Павленский — художник-акционист. Эта форма искусства имеет в России богатую историю. Он называет свои акции политическим искусством (не путать с искусством о политике). Он пишет "картины" атрибутами власти, а в качестве холста использует собственное тело. Он верит в освободительный потенциал своих работ. Как инструмент революции это бесспорно тщетная попытка, но если говорить об искусстве, то это яркий образ России в 2016 году.
***
Петя Павленский рос в коричневом десятиэтажном доме советской постройки, неподалеку от судостроительного завода на северо-западной окраине Санкт-Петербурга, где воздух пропитан запахами моря. Его отец был геологом, а мать — медсестрой. Окна квартиры выходили в тихий двор, где росли березы.
Детство у него было самым обычным, «таким же типичным, как многоэтажка, в которой я жил», написал мне Павленский из тюрьмы, отвечая на вопросы, которые я направил ему ранее. Он вспомнил только один необычный инцидент. В детстве мальчик поджег на лестничной клетке кипу картона. Никто не пострадал, но к ним на беседу пришел милиционер. Увидев сотрудника милиции, Петя спрятался под столом. Вспоминая теперь о том эпизоде, Павленский задает себе вопрос: «Кто научил маленького мальчика, что милиции надо бояться?»
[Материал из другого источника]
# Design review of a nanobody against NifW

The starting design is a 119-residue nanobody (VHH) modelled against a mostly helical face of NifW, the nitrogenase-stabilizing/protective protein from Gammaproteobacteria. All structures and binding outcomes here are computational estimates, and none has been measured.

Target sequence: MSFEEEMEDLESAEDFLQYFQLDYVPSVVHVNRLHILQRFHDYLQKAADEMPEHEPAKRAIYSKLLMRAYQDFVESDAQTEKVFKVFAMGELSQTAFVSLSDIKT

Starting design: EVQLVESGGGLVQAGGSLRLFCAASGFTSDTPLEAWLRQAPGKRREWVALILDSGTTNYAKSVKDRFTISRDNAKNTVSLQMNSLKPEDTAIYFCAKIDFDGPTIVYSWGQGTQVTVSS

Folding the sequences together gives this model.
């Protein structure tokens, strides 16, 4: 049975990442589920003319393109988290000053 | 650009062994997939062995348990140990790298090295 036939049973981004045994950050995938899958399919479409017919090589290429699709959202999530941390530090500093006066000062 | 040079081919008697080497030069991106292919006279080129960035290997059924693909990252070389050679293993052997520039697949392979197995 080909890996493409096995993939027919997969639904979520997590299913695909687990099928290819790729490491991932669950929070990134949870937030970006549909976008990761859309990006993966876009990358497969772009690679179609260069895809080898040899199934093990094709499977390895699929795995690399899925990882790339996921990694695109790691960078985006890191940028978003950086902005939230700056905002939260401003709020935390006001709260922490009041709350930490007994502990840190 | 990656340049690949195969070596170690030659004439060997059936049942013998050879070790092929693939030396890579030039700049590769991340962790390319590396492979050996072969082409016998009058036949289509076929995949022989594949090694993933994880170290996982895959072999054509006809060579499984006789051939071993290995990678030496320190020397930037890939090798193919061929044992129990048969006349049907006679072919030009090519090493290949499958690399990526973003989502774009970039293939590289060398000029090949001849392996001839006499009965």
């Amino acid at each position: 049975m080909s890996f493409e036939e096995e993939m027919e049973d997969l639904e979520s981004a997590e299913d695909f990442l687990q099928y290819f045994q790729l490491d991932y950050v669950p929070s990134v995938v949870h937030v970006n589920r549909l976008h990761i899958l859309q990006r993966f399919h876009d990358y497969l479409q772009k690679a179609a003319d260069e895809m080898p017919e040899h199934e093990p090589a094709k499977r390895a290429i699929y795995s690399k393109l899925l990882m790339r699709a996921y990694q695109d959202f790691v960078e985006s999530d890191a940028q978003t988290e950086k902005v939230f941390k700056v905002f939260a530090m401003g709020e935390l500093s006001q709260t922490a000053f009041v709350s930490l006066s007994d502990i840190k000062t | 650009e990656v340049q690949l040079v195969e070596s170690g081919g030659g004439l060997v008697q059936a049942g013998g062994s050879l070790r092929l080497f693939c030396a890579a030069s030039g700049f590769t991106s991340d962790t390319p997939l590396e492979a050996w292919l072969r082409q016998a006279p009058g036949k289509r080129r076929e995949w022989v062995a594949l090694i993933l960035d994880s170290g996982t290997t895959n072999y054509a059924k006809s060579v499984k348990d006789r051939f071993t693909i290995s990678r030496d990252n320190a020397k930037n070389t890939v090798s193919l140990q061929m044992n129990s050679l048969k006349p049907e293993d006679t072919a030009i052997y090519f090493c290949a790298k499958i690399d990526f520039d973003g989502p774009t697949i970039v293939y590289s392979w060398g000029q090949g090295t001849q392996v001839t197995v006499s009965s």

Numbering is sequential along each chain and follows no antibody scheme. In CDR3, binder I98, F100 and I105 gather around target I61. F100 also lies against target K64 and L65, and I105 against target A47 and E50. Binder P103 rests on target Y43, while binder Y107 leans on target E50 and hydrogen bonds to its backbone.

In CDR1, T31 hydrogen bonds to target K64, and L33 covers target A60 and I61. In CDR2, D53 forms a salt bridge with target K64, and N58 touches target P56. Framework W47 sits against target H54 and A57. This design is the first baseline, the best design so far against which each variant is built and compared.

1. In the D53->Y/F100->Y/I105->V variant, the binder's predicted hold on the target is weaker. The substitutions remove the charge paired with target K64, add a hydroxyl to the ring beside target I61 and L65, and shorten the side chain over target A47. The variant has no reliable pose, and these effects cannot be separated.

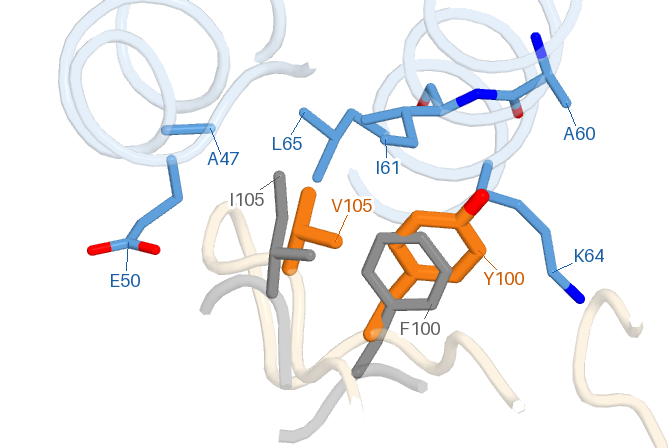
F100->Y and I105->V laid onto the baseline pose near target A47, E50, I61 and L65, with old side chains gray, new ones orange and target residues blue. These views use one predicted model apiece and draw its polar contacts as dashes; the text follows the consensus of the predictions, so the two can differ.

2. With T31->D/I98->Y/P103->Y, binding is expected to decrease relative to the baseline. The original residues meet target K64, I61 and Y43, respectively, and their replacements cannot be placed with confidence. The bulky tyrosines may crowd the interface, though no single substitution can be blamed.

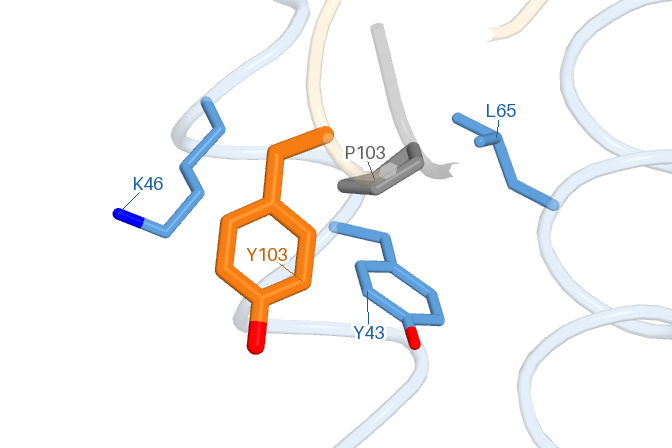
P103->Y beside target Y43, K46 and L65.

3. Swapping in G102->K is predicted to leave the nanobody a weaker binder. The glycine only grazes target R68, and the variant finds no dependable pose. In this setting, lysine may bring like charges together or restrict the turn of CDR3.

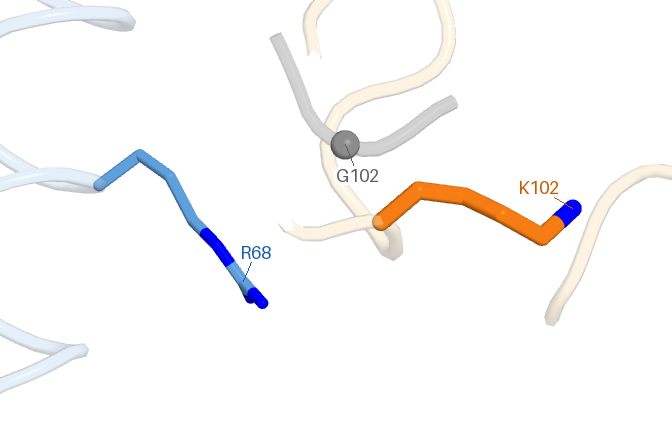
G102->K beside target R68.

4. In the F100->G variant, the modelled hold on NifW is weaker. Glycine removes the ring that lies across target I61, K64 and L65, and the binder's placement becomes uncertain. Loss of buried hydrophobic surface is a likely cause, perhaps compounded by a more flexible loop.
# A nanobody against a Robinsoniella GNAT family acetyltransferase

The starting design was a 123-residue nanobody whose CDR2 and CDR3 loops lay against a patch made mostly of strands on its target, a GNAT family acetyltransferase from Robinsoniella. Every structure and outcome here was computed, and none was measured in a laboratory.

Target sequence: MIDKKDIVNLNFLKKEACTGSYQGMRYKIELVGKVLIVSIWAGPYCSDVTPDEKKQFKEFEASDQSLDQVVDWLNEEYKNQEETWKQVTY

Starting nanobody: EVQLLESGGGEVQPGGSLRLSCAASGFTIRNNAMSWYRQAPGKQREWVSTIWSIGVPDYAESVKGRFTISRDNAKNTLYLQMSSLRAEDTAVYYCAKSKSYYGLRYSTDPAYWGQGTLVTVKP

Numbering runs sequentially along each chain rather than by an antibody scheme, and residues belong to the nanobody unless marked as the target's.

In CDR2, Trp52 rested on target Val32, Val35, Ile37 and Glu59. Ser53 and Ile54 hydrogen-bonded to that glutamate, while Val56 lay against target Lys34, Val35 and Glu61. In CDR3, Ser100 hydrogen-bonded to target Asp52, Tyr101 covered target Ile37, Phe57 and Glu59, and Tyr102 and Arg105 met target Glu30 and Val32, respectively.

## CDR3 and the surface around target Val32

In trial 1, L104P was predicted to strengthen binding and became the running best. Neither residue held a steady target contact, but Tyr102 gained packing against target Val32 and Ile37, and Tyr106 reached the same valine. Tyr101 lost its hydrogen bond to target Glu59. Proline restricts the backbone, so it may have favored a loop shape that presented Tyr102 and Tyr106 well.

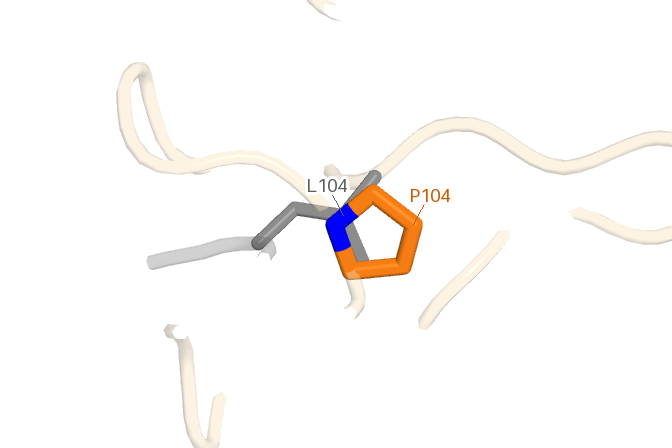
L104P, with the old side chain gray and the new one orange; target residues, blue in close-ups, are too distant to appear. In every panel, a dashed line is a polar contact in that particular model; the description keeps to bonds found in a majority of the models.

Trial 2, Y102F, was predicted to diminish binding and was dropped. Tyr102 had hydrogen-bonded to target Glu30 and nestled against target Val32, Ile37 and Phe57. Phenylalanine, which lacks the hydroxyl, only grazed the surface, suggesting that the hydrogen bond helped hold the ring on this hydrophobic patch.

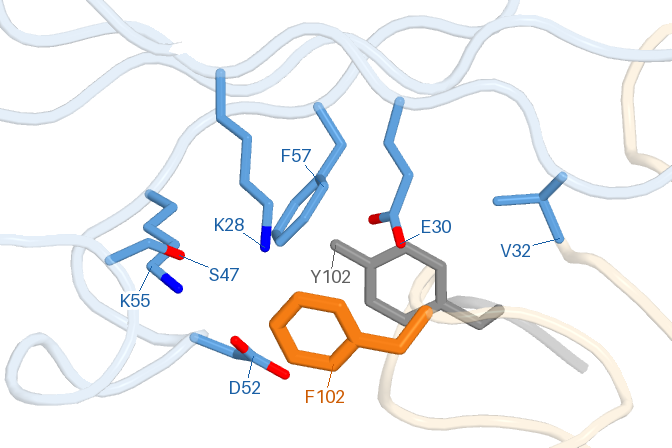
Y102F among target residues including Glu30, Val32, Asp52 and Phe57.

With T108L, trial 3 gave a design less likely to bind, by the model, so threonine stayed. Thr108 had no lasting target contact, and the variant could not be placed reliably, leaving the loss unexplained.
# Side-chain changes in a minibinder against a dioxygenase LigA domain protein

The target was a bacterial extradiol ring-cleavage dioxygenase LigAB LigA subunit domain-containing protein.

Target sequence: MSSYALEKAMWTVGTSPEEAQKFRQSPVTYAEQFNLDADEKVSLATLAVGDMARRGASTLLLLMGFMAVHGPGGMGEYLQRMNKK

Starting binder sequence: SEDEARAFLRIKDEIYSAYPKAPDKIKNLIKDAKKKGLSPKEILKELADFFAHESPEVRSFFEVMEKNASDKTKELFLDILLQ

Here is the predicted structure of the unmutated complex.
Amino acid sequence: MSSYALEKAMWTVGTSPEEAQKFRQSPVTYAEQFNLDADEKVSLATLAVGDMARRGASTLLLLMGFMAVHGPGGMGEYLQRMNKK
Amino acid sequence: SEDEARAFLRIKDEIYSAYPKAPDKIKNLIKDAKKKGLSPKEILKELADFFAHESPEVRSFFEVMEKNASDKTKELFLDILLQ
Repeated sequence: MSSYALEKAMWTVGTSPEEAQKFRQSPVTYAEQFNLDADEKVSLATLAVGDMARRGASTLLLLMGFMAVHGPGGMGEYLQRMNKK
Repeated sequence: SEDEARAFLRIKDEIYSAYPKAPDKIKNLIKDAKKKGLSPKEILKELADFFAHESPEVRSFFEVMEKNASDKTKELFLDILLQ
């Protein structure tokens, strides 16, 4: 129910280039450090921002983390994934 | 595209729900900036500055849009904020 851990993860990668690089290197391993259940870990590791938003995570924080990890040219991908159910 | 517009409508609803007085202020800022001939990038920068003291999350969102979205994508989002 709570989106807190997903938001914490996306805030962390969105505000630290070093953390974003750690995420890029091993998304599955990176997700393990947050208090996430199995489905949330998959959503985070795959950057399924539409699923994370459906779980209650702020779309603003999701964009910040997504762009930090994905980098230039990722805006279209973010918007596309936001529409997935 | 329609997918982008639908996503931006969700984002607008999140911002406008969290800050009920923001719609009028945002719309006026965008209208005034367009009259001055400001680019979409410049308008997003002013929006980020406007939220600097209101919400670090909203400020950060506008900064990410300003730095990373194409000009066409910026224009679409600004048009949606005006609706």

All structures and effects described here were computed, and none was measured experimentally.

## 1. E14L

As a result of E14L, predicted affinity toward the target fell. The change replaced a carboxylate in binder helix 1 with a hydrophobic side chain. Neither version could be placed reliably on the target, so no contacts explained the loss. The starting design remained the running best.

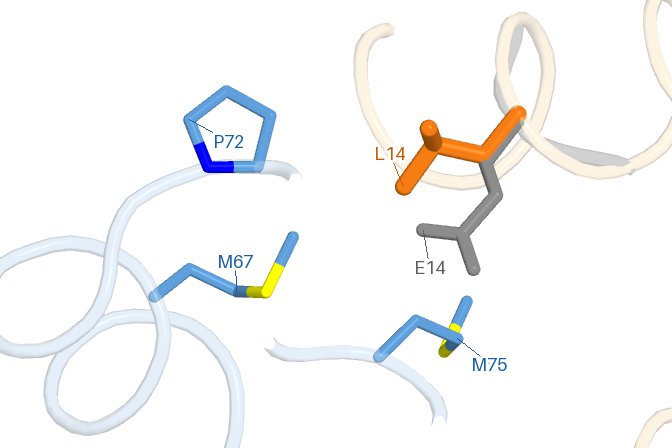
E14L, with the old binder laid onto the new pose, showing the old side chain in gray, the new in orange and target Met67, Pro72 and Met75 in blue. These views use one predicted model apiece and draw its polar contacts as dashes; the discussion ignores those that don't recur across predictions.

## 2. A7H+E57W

Когда Пете было семь лет, распался Советский Союз. «По черно-белому телевизору показывали новости, — вспоминает он. — Там говорили что-то про путч и переворот. Я не ощущал никакого внимания со стороны взрослых. А потом появились цветные талоны на продукты». Отец нашел дополнительный заработок, торгуя вразнос компакт-дисками, что очень понравилось Пете, который внезапно получил возможность слушать любой альбом, какой только пожелает.
В подростковом возрасте Петя был панком. В седьмом классе его выгнали из школы за то, что он рисовал порнографические рисунки, изображая в них одноклассников. Это был его первый скандал в искусстве. В старших классах он вместе с друзьями пропускал уроки, напивался, ходил на выставки и смотрел артхаусное кино. Они вовсе не думали о политике, они просто ловили кайф и сумасбродствовали. Петя часто делал зарисовки их ночных похождений. «Он умел рисовать. Даже без формального обучения у него всегда получались правильные пропорции, — сказал один из ближайших друзей детства Павленского Никита Медведев. — Мы говорили ему: давай, Петя, занимайся этим, у тебя хорошо получается». Но Петя, по его собственному признанию, мало думал о своем будущем.
В 2005 году в семье Павленских произошла трагедия. Петин отец, которому было всего 49 лет, умер, подавившись куском мяса. Для Пети родители стали примером того, как не надо жить. Он видел, как сдался его отец в пьяных поисках удобств и комфорта, как он деградировал. В матери он видел человека, обожавшего телевидение, жившего по нормам, установленным пропагандой, и боявшегося выделиться из толпы. «Главная особенность его личности состоит в том, что он отверг образ жизни своих родителей», — сказала кинодокументалист Дарья Хренова, снимающая Павленского с начала 2015 года.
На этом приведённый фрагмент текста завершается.